Madison held his breath. Lady Arthrite Stuffy was one. She was the wife of the publisher of the largest news-sheet in the land, the Daily Speaker, the one where he had first been rebuffed so cruelly.

Out of sight, but with everything on monitors, Madi­son watched the five being escorted to their interview rooms.

Lady Arthrite Stuffy, much younger than her husband, was led into the first room that Madison and Flick had earlier entered and turned on the black window.

The sacrificial altar had been covered with a velvet cloth. The room looked quite ordinary. The young woman, at the direction of the courteous medical technician and assisted now by one of the criminal whores garbed as a nurse, lay down on the block.

The other women were led into different rooms of the same nature.

Doctor Crobe entered the room of Lady Arthrite Stuffy. His collar was on remote control. He knew better than to depart from the arranged speech,

"Now just compose yourself," said Doctor Crobe. "Just lie there and go over all the rows you may have had with your husband. By doing so, we will penetrate the veil of the subconscious. If we can get back past the censor, we will then know what you are inhibiting. And we can clear away any latent neurosis or insanity.

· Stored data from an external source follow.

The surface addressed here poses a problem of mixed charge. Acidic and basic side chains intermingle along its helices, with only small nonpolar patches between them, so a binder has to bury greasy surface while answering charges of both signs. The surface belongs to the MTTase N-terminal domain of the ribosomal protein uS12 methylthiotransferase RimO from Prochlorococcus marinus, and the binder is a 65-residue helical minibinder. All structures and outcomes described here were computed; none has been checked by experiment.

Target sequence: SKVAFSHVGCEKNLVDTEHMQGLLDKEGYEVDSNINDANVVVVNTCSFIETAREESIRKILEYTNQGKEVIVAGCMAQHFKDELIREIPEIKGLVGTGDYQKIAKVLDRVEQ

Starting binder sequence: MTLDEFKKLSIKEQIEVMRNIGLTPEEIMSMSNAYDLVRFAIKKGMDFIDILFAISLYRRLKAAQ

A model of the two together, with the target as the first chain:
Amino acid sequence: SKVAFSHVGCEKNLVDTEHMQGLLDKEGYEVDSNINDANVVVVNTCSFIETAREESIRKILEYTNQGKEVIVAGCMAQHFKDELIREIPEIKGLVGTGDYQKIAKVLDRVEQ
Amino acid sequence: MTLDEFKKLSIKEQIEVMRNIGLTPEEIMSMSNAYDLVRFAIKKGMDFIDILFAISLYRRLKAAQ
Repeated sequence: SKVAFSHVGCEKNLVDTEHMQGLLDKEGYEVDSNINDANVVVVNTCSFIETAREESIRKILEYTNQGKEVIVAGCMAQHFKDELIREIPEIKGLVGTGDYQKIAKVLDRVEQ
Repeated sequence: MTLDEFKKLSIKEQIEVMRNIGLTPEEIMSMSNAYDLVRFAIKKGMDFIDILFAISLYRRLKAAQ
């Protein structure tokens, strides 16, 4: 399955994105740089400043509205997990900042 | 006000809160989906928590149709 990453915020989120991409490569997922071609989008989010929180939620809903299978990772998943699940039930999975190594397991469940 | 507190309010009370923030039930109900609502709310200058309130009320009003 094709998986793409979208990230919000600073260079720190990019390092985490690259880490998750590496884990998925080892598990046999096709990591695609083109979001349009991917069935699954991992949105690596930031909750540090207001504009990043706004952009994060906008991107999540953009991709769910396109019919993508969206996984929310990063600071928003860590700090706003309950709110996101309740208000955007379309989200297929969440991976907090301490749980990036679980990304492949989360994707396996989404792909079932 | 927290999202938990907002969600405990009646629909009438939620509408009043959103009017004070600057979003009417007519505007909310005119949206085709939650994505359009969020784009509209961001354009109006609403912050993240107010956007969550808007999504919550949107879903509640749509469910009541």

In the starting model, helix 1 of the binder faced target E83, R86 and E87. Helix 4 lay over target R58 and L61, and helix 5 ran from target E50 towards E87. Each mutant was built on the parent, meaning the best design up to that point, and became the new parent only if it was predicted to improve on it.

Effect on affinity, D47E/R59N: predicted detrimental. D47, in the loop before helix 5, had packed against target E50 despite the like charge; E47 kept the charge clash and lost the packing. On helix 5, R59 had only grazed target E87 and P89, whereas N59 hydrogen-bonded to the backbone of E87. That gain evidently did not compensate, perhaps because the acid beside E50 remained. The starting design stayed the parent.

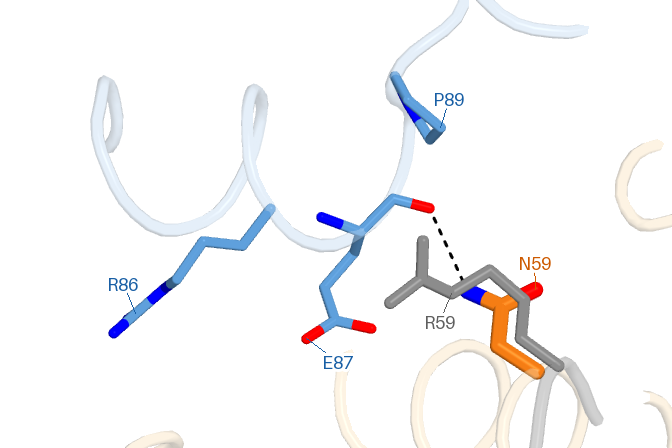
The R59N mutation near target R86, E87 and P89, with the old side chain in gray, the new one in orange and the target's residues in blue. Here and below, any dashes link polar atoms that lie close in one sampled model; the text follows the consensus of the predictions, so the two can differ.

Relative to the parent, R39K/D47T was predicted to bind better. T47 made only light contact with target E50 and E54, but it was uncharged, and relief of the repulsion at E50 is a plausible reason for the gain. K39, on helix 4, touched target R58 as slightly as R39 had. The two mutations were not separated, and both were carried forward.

I will be back shortly."

The nurse remained, smiling a reassuring smile.

He went to each of the four remaining rooms and did the same.

Madison looked at his watch. The LSD would really bite in about an hour.

Doctor Crobe kept circulating, telling each one to think deeper about any husband troubles.

The hour was up.

Lady Arthrite Stuffy said to the nurse, "All this thinking is making me a little nauseated. My heart seems to speed up when I dwell upon the terrible arguments we have had."

It was the signal. Madison watched his monitor closely to be sure the subjective stage had been reached. He pointed at the electronics man beside him and gave a signal. The button was pressed.

In every LSD trip, two things were important: the first was the "set" or state of mind of the person; the second was the "setting," where the person was at the time of the trip.

The lecture and the directions to think of quarrels with the husband were the "set" and now came the "set­ting."